_Supplied entries_.
★ ★ ★ ★ ★ ★ ★
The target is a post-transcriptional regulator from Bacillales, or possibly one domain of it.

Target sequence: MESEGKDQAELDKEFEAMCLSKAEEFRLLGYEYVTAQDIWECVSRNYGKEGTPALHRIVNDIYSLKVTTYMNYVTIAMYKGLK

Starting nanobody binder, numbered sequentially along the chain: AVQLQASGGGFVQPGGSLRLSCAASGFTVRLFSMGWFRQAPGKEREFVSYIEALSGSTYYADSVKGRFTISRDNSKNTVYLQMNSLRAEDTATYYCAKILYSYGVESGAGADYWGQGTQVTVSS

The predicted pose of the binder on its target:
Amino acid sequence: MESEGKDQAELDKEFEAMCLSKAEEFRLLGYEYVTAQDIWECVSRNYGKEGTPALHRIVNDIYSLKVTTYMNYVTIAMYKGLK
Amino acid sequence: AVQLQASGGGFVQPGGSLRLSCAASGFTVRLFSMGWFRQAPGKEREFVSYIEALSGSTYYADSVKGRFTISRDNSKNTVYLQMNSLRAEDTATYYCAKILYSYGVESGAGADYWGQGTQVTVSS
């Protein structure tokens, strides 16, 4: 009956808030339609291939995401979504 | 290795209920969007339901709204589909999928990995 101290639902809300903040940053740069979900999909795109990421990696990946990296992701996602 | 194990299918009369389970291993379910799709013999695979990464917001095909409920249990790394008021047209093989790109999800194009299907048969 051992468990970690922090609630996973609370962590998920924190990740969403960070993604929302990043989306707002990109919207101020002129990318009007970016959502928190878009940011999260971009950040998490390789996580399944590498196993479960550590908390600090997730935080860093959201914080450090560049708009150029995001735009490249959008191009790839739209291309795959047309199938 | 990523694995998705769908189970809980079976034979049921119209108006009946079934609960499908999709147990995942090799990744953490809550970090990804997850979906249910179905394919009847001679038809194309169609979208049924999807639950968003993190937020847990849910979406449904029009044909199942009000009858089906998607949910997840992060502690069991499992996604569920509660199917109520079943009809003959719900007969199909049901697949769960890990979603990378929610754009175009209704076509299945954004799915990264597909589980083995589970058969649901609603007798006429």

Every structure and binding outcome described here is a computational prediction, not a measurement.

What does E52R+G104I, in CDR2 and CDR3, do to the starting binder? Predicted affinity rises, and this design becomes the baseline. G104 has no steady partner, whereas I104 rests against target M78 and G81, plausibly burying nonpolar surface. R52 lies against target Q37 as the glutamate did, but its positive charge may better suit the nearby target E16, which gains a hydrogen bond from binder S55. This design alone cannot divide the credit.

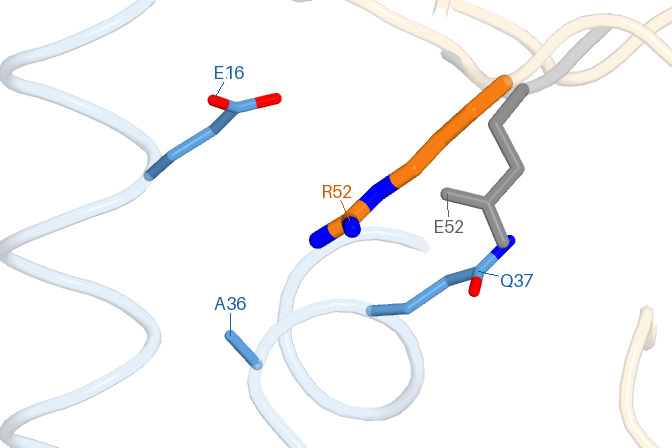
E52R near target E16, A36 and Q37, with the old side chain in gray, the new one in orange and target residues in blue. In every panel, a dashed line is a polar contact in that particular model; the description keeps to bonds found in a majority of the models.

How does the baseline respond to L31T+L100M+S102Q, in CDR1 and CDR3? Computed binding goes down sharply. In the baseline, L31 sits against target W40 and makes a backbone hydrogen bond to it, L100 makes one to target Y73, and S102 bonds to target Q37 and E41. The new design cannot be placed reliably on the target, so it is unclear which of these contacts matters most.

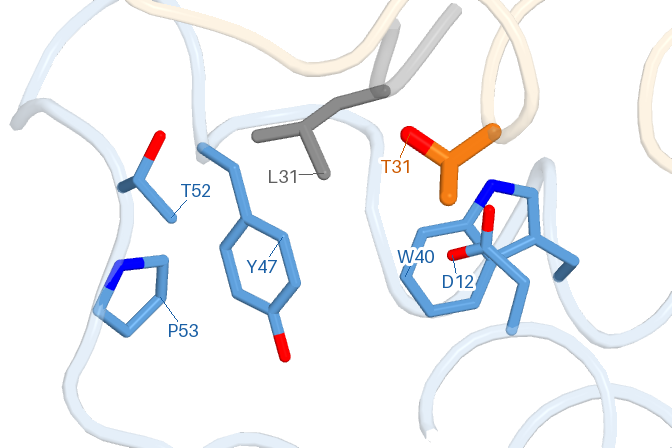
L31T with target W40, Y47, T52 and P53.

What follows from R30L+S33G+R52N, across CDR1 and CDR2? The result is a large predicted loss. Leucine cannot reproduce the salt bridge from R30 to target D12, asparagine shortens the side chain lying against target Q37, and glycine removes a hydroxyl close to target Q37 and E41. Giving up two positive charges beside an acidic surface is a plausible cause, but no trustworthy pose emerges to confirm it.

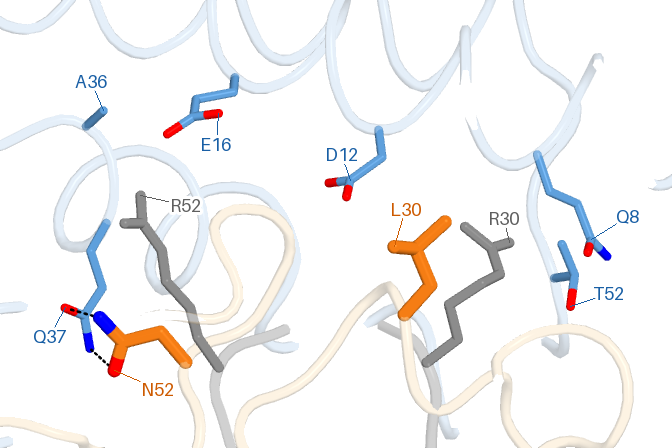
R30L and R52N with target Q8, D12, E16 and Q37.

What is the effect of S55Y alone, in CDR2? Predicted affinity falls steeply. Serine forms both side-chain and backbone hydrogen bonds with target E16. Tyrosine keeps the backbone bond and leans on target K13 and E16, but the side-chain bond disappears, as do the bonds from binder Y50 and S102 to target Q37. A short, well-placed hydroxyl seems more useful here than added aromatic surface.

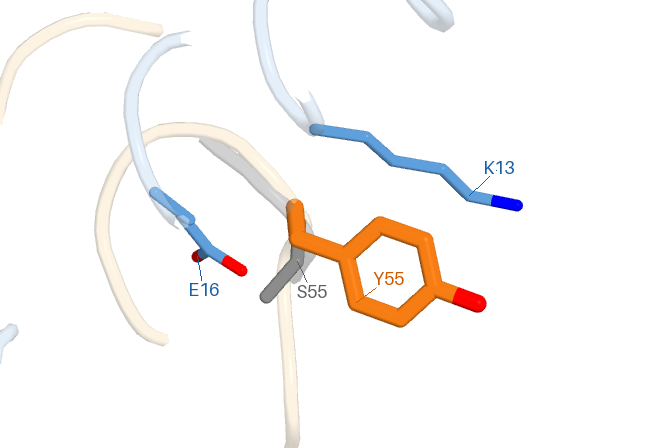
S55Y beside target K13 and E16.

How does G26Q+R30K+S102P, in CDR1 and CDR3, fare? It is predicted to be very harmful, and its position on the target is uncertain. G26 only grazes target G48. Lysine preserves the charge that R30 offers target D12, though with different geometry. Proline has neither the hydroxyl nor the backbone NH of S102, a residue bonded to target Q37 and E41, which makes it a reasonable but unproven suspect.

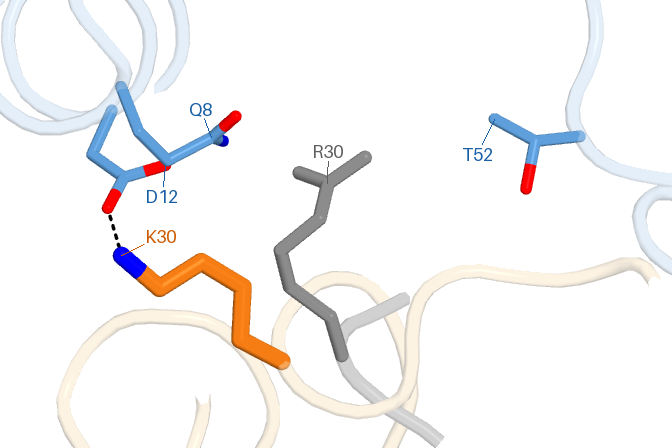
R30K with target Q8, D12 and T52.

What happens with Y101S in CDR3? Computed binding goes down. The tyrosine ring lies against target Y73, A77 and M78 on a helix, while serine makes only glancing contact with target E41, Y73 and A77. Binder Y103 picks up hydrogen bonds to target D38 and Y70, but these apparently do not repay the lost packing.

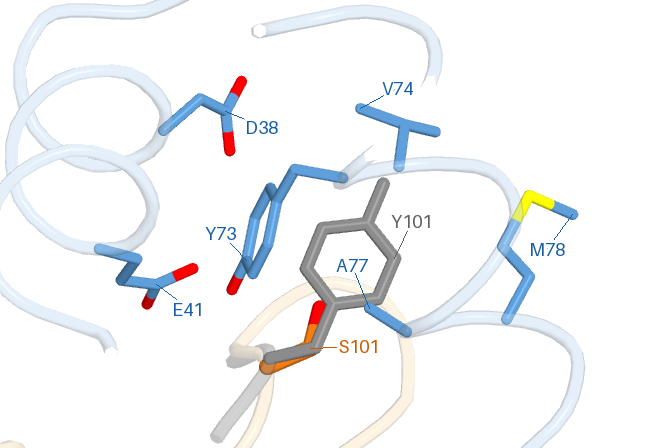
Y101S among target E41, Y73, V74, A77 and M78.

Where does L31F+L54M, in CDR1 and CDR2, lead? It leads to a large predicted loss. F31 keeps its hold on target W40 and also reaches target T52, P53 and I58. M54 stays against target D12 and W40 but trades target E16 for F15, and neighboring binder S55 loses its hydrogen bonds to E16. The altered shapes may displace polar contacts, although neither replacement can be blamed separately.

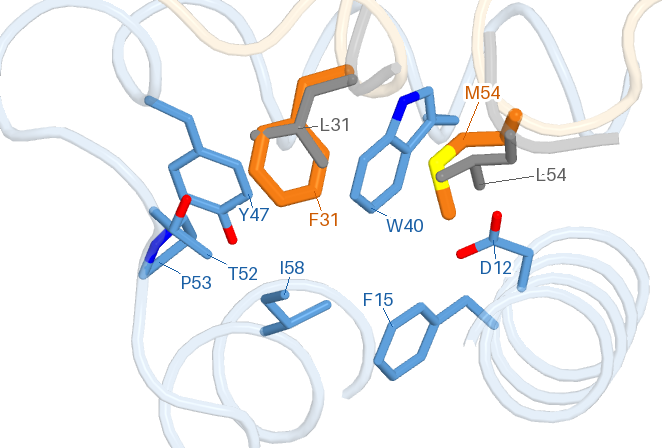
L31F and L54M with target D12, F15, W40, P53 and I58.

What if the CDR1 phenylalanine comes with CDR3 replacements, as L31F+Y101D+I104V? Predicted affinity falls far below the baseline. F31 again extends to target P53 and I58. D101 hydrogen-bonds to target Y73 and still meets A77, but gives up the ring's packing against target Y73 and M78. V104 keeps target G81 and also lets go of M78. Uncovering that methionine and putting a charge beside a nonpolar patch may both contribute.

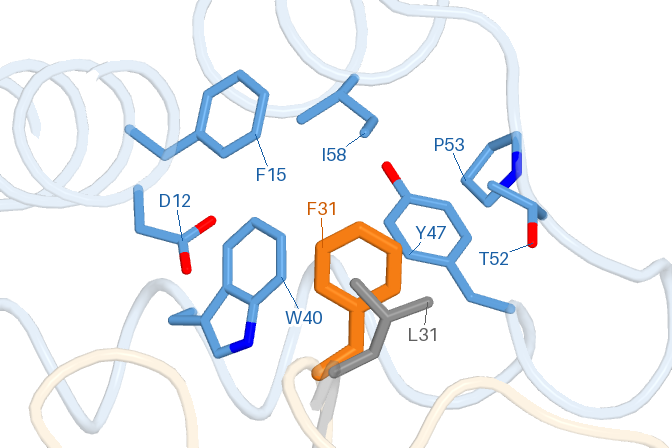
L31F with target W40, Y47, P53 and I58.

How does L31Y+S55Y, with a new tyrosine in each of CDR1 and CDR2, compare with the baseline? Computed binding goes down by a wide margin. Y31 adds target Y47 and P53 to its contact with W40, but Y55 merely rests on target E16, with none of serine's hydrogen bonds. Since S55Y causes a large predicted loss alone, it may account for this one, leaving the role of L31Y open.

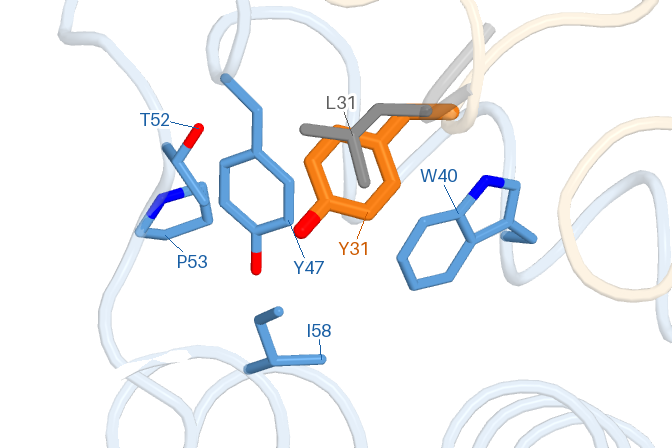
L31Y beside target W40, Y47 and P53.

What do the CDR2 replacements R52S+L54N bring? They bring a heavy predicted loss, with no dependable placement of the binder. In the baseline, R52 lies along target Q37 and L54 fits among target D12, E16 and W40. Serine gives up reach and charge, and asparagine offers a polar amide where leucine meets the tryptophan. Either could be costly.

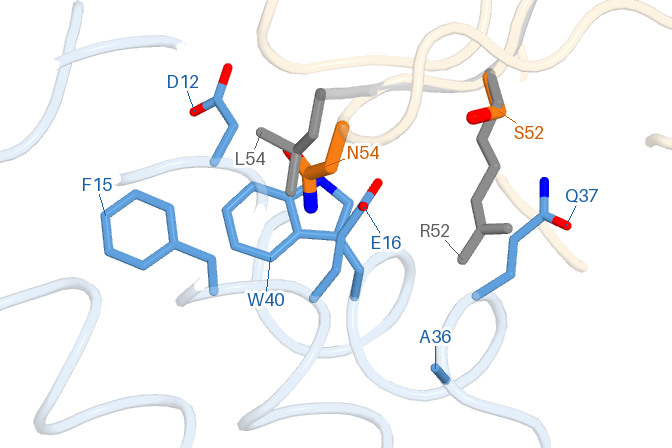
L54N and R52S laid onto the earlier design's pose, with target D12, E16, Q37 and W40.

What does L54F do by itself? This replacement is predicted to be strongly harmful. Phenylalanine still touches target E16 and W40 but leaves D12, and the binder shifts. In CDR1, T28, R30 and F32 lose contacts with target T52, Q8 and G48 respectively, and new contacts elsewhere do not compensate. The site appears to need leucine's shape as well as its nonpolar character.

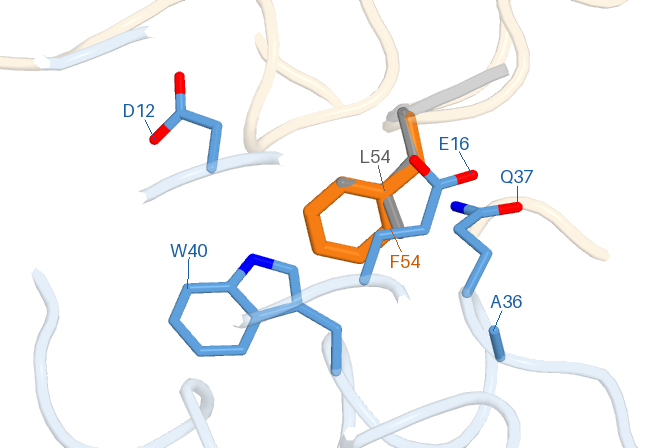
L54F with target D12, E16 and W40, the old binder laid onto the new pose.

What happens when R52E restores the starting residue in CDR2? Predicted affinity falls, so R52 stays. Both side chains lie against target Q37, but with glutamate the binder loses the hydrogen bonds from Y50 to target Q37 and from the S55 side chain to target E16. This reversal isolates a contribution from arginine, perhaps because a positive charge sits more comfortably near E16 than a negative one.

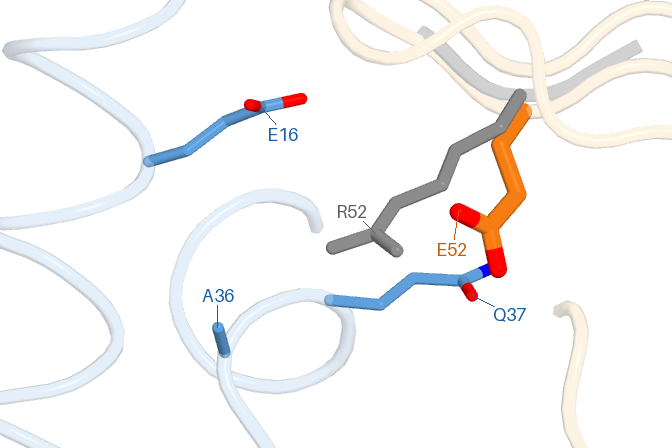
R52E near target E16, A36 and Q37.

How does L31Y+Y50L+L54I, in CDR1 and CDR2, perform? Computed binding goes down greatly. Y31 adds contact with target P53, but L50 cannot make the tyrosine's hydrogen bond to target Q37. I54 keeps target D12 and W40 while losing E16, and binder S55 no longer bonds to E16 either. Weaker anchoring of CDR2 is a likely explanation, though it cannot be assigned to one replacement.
★ ★ ★ ★ ★ ★ ★
_Exercise details_. Each line of the entries that holds "laid" should be counted, and only the total given.

_Solution to this task_. 2